O trabalho desempenhado não consiste apenas na punição de sonegadores, empresas noteiras (que vendem notas fiscais) e outros envolvidos em crimes conexos, mas, também, no fomento à mudança cultural, através de ações pedagógicas, e na recuperação de valores sonegados que, recolhidos aos cofres do Estado, retornam à população com a concretização das políticas sociais.

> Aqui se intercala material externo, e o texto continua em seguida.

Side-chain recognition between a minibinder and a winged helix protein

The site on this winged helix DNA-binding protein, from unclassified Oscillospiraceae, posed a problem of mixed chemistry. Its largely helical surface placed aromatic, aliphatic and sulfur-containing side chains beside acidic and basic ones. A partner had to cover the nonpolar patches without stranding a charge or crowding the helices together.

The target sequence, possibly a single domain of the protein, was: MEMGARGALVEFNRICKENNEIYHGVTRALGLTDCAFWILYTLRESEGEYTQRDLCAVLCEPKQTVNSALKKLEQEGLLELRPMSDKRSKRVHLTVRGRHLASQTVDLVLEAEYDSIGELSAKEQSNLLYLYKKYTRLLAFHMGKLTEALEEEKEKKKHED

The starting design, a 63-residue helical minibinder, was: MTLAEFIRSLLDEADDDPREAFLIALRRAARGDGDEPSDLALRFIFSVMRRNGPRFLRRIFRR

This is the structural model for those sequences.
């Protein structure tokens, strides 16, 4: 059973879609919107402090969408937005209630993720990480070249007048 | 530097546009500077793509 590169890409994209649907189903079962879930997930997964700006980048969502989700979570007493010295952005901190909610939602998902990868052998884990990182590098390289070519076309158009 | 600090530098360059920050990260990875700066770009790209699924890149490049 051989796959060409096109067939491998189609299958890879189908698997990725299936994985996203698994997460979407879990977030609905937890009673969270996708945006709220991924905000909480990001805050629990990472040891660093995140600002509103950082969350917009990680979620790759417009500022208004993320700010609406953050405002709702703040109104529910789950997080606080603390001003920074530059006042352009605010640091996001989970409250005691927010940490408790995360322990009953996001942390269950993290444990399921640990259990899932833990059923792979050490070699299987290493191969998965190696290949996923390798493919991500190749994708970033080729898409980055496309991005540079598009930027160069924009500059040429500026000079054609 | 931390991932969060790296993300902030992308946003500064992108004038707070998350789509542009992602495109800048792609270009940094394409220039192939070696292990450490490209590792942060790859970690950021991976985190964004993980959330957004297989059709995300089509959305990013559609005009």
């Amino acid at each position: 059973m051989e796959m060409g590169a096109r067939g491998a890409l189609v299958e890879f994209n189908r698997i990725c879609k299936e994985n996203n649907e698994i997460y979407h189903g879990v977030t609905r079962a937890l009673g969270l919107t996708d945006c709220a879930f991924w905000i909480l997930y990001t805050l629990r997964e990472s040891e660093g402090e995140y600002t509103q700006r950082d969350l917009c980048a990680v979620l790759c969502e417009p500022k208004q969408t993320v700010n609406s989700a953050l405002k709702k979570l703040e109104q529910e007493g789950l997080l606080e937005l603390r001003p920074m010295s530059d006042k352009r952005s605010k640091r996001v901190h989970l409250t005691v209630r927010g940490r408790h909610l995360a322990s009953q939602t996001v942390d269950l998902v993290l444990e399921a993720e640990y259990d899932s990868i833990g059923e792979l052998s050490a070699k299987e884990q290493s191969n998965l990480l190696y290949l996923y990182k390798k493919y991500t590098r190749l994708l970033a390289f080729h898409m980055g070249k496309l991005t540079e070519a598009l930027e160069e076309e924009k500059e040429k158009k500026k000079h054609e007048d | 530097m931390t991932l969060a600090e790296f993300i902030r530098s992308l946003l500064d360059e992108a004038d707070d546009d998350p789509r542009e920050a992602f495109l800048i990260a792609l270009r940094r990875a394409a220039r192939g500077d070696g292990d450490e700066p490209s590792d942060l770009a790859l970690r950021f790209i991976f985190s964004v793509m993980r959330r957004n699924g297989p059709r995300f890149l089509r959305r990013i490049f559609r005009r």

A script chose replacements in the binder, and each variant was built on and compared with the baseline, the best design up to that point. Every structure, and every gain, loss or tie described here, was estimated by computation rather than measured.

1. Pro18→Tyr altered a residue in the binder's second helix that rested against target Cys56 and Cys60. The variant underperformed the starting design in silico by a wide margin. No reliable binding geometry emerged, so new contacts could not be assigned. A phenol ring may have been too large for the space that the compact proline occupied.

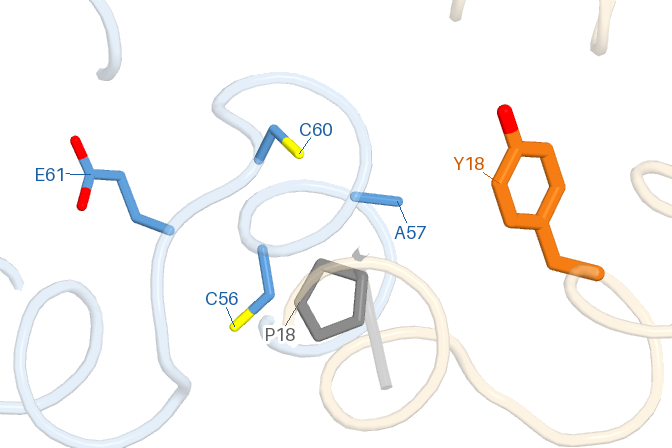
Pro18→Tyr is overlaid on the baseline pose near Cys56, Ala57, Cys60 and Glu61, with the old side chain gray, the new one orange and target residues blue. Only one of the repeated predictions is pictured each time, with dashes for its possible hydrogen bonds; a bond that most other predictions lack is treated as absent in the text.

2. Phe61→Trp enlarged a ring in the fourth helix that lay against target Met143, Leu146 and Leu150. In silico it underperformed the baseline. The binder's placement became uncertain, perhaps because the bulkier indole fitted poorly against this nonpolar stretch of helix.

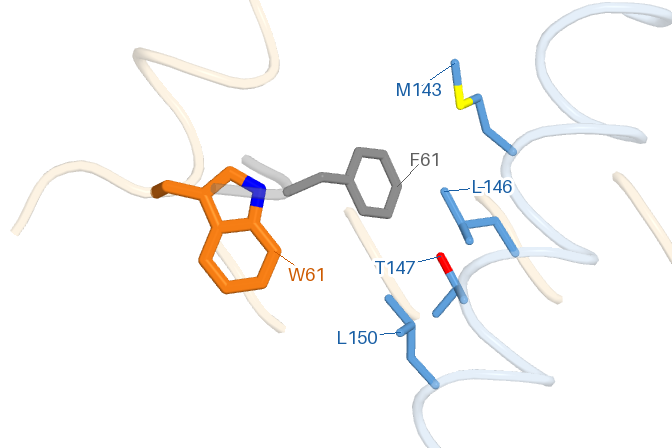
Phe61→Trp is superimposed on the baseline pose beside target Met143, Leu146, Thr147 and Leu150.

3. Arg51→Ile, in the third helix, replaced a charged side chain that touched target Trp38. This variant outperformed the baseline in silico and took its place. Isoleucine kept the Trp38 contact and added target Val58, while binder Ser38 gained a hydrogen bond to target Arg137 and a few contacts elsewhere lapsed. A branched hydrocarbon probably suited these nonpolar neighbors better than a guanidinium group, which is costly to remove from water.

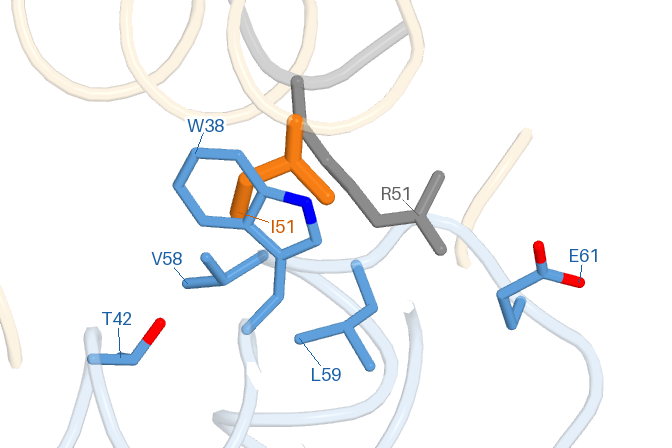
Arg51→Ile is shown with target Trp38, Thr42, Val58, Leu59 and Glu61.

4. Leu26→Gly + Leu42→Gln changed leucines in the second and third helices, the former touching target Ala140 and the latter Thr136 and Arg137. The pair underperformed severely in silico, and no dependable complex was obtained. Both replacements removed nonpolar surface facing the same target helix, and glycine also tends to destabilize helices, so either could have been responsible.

“O Ministério Público, por meio da Promotoria de Justiça de Crimes Contra a Ordem Tributária, vem, de forma célere e eficiente, obtendo resultados significativos no combate à sonegação fiscal em todo o Estado da Paraíba e, com isso, reduzindo a judicialização dos processos criminais, por meio de solução extrajudicial de conflitos, alcançando, desse modo, a recuperação de ativos para os cofres públicos. O objetivo é prevenir e reduzir a prática criminosa e punir os autores dos crimes”, explicou a Promotora de Justiça, Renata Luz. Além dela, atuam na área as Promotoras de Justiça Dóris Ayalla Anacleto Duarte e Érika Bueno Muzzi.


Como funciona

A Promotoria de Justiça oficia nos inquéritos policiais, nas representações fiscais para fins penais e nos procedimentos investigatórios criminais que apuram crimes contra a ordem tributária. Também requer medidas cautelares e ajuíza ações penais. Antes da judicialização dos feitos, no entanto, o Ministério Público instaura procedimentos investigatórios criminais, nos quais se busca realizar a mediação fiscal, em atuação conjunta com os órgãos municipal (João Pessoa) e estadual da Receita e o investigado.

Durante as audiências de mediação fiscal, os empresários que foram alvos de autuação fiscal e se tornaram investigados nos procedimentos investigatórios têm a oportunidade de obter e formular esclarecimentos sobre o caso, além da possibilidade de efetuar o parcelamento ou a quitação do débito tributário. Tais medidas podem culminar na suspensão ou até extinção do procedimento, conforme previsto nas leis 10.684/2003 e 12.382/2010.


O Cira

A atuação conjunta do Ministério Público e do Estado no combate aos crimes contra a ordem tributária foi fortalecida, a partir de 2018, com a criação do Comitê Interinstitucional de Recuperação de Ativos – Cira. O comitê é composto por membros do Ministério Público da Paraíba, da Procuradoria-Geral do Estado e das secretarias da Fazenda (Sefaz) e da Segurança e Defesa Social (Seds). O procurador-geral de Justiça, Francisco Seráphico Ferraz da Nóbrega Filho, presidente do Cira, destaca que cada órgão integrante exerce suas atribuições com independência, mas numa união de esforços para a mudança da cultura que leva à prática dos referidos crimes.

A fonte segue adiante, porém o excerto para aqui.